I smiled, a little proud at causing a man who seemed to have the world in the palm of his closing palm appear so befuddled. “No intention,” I smiled. “Just an old habit. You know how when women want you to make a further commitment…”
He laughed and drawled, “Do I ever.”
His wife, Marina, was one of the loan officers at Mortgage Capitol. She was of Eastern European descent and spoke with a thick accent that managed to be both stern and playful; kind of what you might expect if you called a phone sex line in hopes of talking to a dominatrix who would admonish you for being a bad greedy capitalist as she panted heavily into the phone. It was a standing order that all loans over a million dollars be transferred solely to Marina. Marina regarded all of us employees with a snide tolerance, as though we were puppies she would never deem to purchase. She would usually breeze into the office around eleven in the morning, collect messages we took for her (nothing like trying to explain to people looking for seven figure loans that their loan officer isn’t in yet because she doesn’t have to be as she’s the company owner’s wife, which of course we’d been commanded never to reveal), and be gone by two in the afternoon after maybe or maybe not returning calls, according to her mood. I often wondered if Dave had found her on a phone sex line, for though she had a marvelous voice she seemed to possess very little acumen for mathematics. Customers constantly complained about her lack of follow through when it came to getting back with just how much interest they would be paying on a loan. One customer called her “a dimwitted idiot who never returns calls,” before adding, “but with that voice she could probably talk a Jew into walking into a gas chamber.”

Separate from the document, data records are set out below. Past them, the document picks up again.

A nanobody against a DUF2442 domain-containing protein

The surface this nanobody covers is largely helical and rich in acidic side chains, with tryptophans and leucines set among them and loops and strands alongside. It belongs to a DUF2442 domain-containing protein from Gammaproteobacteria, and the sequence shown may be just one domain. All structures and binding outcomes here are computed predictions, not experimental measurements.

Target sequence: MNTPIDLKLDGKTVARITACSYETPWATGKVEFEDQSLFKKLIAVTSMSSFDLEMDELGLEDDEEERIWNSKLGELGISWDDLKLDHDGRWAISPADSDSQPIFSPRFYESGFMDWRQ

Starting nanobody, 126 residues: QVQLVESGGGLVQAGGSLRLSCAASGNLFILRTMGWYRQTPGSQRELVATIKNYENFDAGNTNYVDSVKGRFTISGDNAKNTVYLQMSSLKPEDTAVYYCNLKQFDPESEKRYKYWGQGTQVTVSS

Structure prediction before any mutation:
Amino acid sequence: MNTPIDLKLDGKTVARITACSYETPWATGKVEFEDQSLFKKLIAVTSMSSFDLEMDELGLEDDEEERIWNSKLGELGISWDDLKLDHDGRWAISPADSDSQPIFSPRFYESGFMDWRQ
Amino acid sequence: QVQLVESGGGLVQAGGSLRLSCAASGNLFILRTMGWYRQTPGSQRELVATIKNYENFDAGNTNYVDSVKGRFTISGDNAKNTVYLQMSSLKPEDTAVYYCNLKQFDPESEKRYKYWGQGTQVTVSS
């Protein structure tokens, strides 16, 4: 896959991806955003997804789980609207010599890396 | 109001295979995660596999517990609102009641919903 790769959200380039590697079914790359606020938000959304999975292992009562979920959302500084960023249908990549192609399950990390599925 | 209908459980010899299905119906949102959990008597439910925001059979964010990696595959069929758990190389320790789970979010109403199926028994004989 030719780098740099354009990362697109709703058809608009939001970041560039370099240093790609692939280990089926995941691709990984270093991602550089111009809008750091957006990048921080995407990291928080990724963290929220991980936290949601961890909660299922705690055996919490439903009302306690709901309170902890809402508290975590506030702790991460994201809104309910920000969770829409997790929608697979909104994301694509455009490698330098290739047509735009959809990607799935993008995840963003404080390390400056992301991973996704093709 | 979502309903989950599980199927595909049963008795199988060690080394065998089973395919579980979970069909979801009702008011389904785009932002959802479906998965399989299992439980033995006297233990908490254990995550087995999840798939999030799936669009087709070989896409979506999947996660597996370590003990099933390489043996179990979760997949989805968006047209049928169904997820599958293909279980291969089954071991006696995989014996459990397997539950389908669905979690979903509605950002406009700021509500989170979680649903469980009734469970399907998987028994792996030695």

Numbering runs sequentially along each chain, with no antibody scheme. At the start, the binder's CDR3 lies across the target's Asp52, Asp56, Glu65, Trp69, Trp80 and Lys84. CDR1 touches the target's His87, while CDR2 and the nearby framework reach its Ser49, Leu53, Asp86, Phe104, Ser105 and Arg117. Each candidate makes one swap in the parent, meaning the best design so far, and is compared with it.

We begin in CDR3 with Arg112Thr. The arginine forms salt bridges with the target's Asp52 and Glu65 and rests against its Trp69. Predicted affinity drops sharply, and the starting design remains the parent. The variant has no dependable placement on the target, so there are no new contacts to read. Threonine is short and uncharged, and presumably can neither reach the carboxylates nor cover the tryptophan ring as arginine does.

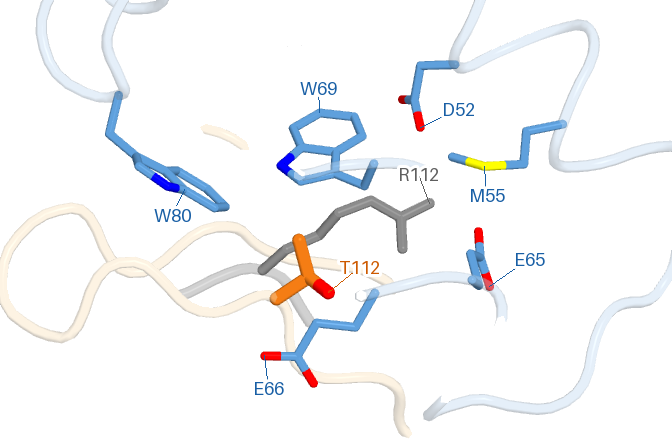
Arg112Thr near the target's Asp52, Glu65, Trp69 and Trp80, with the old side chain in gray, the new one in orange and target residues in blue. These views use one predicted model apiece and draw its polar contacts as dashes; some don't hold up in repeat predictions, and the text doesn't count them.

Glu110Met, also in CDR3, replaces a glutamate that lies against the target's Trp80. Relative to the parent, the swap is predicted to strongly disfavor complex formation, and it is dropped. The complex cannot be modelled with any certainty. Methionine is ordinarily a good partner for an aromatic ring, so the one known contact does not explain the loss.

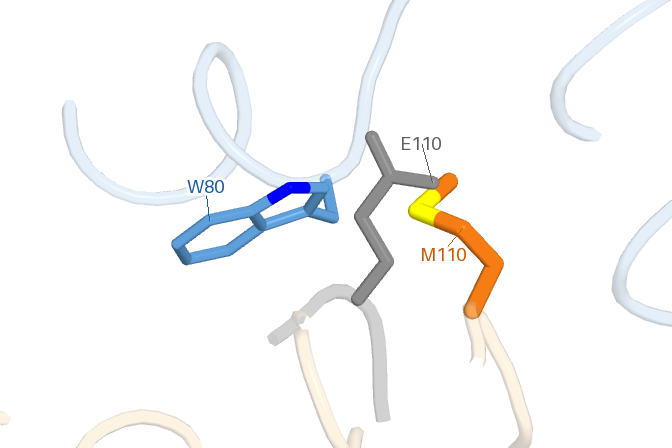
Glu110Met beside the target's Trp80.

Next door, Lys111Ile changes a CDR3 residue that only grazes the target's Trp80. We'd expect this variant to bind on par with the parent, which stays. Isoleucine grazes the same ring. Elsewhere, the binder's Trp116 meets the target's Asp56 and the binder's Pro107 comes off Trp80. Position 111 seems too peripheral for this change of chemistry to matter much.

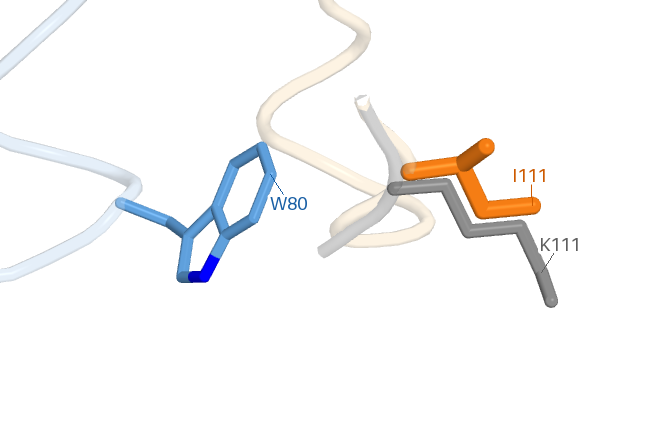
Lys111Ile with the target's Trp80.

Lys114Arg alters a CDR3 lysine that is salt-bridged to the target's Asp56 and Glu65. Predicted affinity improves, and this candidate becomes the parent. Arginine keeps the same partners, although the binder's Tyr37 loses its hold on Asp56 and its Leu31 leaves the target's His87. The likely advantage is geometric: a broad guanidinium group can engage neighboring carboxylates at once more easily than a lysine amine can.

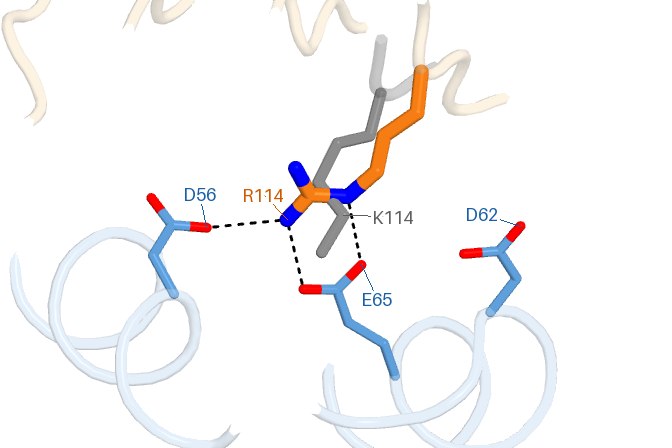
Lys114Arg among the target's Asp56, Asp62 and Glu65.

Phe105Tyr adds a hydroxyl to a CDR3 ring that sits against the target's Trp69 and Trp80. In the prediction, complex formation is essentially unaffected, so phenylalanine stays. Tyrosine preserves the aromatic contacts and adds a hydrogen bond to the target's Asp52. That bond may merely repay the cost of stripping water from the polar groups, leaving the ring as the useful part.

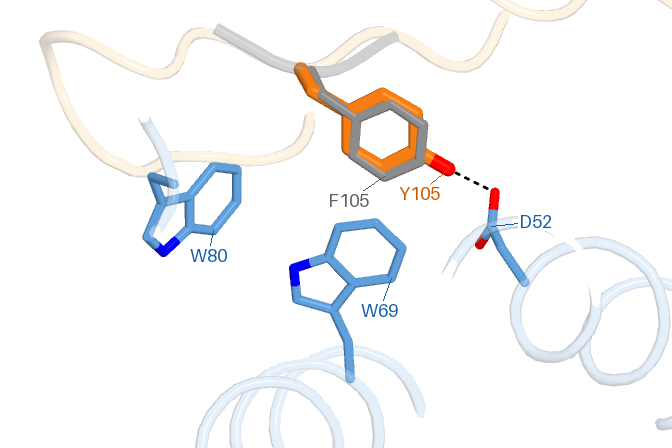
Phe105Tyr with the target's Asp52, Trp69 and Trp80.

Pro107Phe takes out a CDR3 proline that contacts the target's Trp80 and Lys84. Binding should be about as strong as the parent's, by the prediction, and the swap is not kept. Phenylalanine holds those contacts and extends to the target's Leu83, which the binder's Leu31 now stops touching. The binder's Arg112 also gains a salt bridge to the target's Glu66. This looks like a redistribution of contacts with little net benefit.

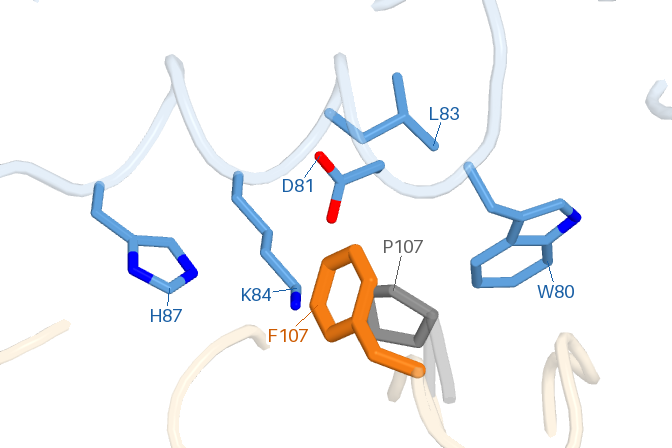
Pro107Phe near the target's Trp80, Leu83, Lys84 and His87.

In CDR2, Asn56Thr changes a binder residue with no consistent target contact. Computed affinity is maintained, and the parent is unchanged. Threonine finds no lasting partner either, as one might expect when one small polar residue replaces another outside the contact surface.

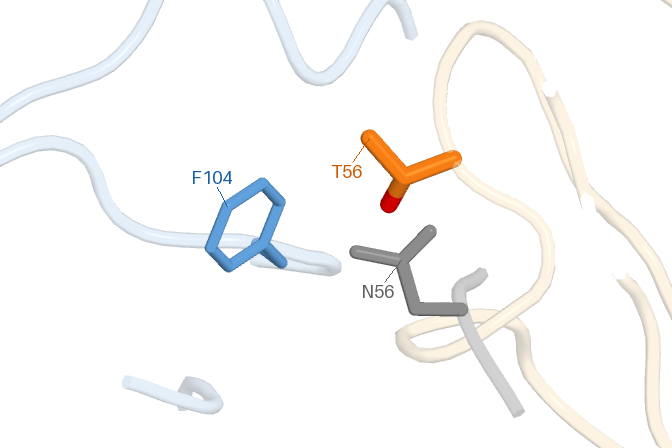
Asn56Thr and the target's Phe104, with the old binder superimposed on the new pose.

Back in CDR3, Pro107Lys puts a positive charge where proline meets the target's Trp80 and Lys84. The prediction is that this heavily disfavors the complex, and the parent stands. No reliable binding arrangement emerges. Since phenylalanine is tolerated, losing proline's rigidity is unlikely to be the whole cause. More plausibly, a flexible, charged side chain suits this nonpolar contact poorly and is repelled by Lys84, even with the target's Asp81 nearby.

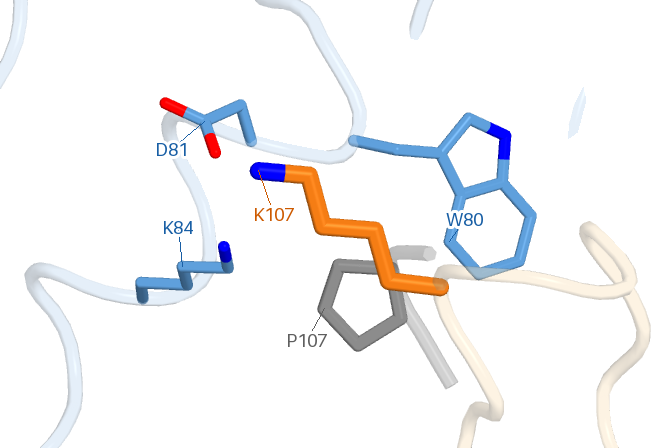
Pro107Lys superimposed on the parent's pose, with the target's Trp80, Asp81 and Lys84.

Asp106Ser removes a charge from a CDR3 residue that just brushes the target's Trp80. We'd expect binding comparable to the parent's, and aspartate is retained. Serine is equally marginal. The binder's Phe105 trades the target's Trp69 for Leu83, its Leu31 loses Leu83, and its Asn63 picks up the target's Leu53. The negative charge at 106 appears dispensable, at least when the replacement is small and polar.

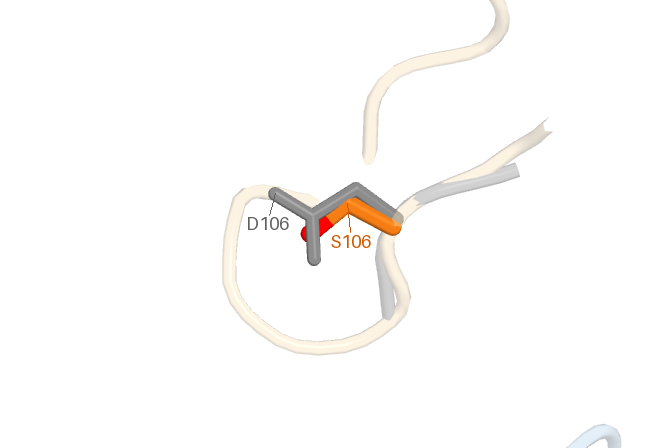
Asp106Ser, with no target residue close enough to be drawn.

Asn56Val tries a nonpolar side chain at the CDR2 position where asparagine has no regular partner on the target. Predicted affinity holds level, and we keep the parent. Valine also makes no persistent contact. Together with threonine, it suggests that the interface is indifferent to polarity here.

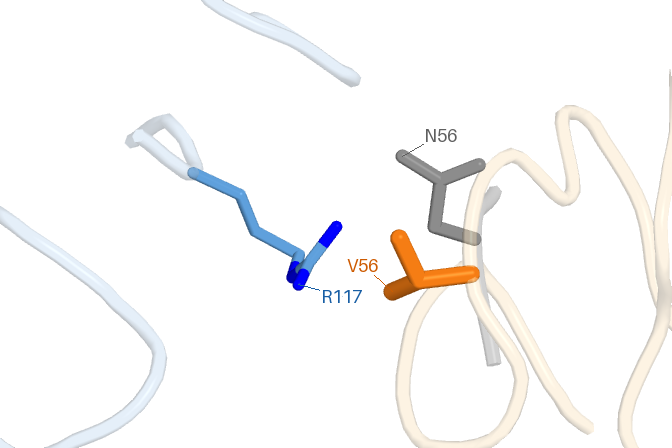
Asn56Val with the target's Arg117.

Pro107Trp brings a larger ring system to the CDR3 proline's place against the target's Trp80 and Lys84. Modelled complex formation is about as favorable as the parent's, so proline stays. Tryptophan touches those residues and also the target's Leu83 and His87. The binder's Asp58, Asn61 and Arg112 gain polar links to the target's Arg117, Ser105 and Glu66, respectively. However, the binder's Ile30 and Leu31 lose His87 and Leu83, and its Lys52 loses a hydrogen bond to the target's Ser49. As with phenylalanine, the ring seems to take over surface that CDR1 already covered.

Marina had obviously screwed her way into a good thing. But then I was making twenty-two dollars an hour just for answering phones and placing people on hold. So it wasn’t like I could judge her, especially since I was feverishly pumping my way up the ranks myself. My voyage started with Carolina, who worked as something called an “office runner.” Her main task seemed to be getting coffee for our Chief Marketing Agent and then spending an inordinate amount of time in his office with the door closed. She was from the San Fernando Valley and was only the second woman I’d ever met who lived up to the stereotype of a “valley girl.” She employed euphemisms such as like and whatever, and was under the impression that you know was a definition of some sort. Our first intimate engagement took place when Carolina cornered me in the office supply area where I’d come to enjoy a ten minute Vodkarade break. “What are you doing in here?” she asked, snatching the bottle from my hand.